Lilith
Last week, curt from The Groovy Age of Horror made a great suggestion that I read George Macdonald's Victorian-era horror novel Lilith since she is a central character in my horror manuscript. My novel uses several characters from Victorian literature and it would be easy enough to make a few changes as a nod to George Macdonald's classic. Today's thought for today from a spiritual site I subscribe to was this:
Annihilation itself is no death to evil. Only good where evil was, is evil dead. An evil thing must live with its evil until it chooses to be good. That alone is the slaying of evil. Why did God allow evil to enter the world? Source: George Macdonald, "Lilith"I do not want to give any spoilers to my manuscript, but I got a chill down my spine reading that quote.
7 Comments:
HP,
Yes, please do.
Please share with the group ;)
Thanks!
Glad you liked Lilith, Ben! I'm still liking your book!
What chapter are you on, Curt?
Just finished XV. Quite a twist with Adena!! ;-)
Have you read HISTORIAN yet? I've been checking out reviews, and it sounds like 500 pages (out of 650!) of period detail. Not likely to jump-start the horror genre, if that really is the case. Too bad they didn't go with your book! (Were you really passed over at some places in favor of Kostovo's?!?)
Thanks Curt.
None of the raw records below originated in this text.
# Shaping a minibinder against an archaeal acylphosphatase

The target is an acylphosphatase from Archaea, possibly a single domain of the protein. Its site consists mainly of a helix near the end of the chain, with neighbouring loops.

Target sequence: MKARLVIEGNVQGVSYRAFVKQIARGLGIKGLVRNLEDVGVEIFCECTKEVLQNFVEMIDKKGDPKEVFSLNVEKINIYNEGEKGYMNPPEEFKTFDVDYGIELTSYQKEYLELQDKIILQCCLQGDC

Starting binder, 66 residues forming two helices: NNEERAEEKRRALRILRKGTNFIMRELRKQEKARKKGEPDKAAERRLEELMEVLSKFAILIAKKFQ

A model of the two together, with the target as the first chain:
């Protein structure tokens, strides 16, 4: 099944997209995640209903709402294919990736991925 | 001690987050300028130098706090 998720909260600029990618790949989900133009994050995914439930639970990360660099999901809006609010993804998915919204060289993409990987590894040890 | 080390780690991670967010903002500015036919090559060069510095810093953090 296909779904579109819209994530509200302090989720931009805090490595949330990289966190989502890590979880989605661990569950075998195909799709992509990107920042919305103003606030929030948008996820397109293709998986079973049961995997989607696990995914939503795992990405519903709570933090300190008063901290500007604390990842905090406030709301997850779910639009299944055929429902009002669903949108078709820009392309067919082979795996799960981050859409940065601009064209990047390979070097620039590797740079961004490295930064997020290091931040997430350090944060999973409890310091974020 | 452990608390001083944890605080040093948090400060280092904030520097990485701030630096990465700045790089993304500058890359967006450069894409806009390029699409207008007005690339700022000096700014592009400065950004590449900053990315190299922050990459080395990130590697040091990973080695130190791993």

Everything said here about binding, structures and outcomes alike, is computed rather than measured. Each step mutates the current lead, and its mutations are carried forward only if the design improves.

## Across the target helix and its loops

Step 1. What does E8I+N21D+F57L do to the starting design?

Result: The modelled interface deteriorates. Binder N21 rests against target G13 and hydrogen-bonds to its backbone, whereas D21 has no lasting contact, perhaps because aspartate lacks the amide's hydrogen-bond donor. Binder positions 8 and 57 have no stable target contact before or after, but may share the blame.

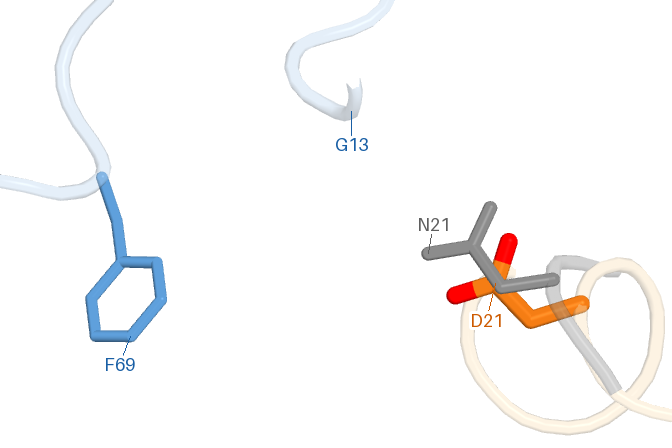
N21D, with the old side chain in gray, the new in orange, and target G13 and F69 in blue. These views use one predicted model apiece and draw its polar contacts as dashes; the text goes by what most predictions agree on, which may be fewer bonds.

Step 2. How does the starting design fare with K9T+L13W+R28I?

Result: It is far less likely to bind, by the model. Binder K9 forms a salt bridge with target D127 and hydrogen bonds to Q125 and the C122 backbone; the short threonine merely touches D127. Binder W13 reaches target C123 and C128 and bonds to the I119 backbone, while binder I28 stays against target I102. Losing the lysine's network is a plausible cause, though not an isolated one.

Adena's my hat tip, if you will, to some of the subtext in the original Dracula and also elements in other vampire novels.
I did have one publisher email me that he really liked my book, but he had too much vampire fiction in the pipeline. I looked it up in one of the trade pubs and the publisher was re-releasing a lot of P.N. Elrod's back catalogue. So she's my literary nemesis though she doesn't know it. ;^>
I have The Historian sitting on my bookshelf with a few other books I'm saving for the beach in September. I've been tempted to begin it, but I'm proud of myself for actually being discliplined for once.